Part of the rise in EUA prices is due to an increase in demand from non-compliance companies, loosely known as “speculative buyers”. This includes, for example, the compliance demand of funds and financial institutions (e.g. electricity producers) in order to sell at a profit at rising prices in phase 4 (2021-30).

There is also evidence that compliance buyers (e.g. European utilities) are buying EUAs on a forward basis in an attempt to generate positive margins on coal and lignite assets.

Despite the current momentum behind carbon prices, sustained increases are not a one-way street. Rising carbon prices are driving coal and lignite power plant generation margins into negative territory, which is likely to prompt producers to unwind EUA hedges. There is also potential headwinds from UK buyers reducing EUA positions once the UK ETS offers a viable alternative.

Regardless of whether they go up or down, carbon prices have a significant impact on European gas prices (and thus also on electricity prices).

The increasing influence of carbon prices and the dynamics of lignite switchover can be seen in Figure 2, which shows the TTF forward curve (i) at the beginning of January 2021 versus (ii) at the end of February 2021 versus (iii) last week.

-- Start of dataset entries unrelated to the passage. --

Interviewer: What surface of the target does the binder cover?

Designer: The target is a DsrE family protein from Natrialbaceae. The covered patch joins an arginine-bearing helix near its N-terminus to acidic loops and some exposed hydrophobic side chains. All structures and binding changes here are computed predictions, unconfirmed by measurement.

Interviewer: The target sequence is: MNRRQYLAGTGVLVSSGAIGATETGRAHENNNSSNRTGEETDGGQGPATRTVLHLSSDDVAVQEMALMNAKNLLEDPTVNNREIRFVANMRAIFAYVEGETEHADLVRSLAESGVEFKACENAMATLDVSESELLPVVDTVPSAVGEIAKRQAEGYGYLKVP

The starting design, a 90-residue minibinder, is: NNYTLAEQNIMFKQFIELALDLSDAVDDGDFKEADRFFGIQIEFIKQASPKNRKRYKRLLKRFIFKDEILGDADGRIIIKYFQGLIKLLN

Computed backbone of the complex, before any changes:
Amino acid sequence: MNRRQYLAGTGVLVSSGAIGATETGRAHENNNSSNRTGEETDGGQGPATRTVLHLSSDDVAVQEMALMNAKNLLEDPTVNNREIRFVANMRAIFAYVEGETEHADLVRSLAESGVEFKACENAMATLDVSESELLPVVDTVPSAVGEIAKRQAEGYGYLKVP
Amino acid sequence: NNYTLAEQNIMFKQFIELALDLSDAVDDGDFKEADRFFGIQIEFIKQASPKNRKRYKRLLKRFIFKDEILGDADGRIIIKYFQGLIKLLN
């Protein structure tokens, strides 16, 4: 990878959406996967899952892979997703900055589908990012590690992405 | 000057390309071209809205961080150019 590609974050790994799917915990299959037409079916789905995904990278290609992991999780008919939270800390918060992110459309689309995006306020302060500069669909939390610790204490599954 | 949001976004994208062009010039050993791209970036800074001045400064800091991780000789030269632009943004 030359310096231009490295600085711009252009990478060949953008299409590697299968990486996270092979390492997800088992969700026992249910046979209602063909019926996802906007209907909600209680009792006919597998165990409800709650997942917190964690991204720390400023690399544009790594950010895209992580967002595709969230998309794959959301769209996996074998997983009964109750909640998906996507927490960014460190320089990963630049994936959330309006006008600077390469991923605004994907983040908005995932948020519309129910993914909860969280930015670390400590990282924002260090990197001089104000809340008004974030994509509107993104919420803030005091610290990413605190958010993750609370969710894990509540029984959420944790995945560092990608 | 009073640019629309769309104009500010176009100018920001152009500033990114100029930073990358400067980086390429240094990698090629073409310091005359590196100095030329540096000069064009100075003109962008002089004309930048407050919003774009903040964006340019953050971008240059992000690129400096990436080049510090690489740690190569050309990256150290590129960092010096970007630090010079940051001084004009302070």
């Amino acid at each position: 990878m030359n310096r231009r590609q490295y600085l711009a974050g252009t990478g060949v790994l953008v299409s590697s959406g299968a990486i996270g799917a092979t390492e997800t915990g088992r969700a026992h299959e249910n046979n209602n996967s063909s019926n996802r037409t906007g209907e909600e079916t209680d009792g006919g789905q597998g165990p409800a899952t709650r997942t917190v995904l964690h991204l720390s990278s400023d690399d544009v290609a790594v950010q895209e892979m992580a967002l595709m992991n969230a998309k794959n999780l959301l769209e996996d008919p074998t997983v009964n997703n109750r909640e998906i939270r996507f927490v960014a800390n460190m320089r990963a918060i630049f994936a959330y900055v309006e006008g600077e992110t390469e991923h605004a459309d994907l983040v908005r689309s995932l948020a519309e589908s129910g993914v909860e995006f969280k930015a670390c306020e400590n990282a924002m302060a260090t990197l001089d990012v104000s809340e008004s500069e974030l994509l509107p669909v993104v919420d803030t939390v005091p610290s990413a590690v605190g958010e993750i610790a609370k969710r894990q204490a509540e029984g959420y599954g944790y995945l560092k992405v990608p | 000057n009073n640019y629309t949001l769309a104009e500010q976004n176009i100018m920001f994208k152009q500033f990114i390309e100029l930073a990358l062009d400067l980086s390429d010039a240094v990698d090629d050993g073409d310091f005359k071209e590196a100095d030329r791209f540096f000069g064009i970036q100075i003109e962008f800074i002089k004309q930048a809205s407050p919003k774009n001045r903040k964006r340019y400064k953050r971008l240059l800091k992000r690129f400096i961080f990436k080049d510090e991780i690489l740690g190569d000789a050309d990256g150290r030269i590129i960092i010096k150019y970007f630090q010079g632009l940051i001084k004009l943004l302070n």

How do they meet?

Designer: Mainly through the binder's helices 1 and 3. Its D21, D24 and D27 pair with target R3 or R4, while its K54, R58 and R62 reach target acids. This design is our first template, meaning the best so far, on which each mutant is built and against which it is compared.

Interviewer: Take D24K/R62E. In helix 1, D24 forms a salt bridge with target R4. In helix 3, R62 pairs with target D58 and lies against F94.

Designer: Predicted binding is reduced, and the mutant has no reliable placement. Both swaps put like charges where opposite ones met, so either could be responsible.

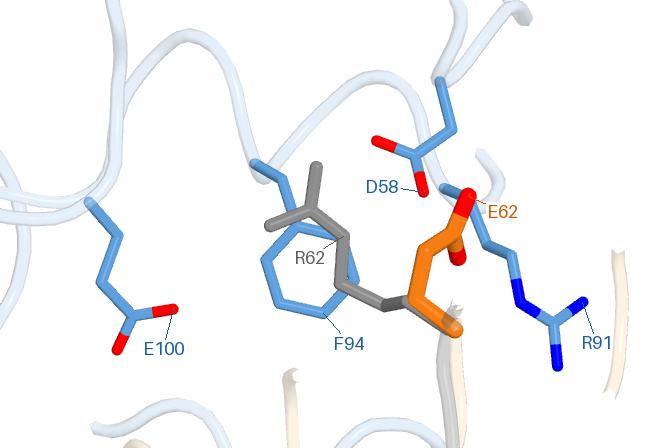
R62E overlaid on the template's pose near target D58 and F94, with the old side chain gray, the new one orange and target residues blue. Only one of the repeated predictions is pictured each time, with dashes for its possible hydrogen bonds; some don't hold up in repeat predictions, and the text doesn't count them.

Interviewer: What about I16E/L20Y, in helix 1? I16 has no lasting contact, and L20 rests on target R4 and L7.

Finally, let’s look at European electricity prices. Carbon works in two ways to raise electricity prices. Gas, coal and lignite power plants go through the EUA costs directly when setting the marginal electricity prices. With GKKT dominating the setting of electricity prices across Europe, the impact of carbon on gas prices is also an increasingly important secondary factor driving electricity prices up.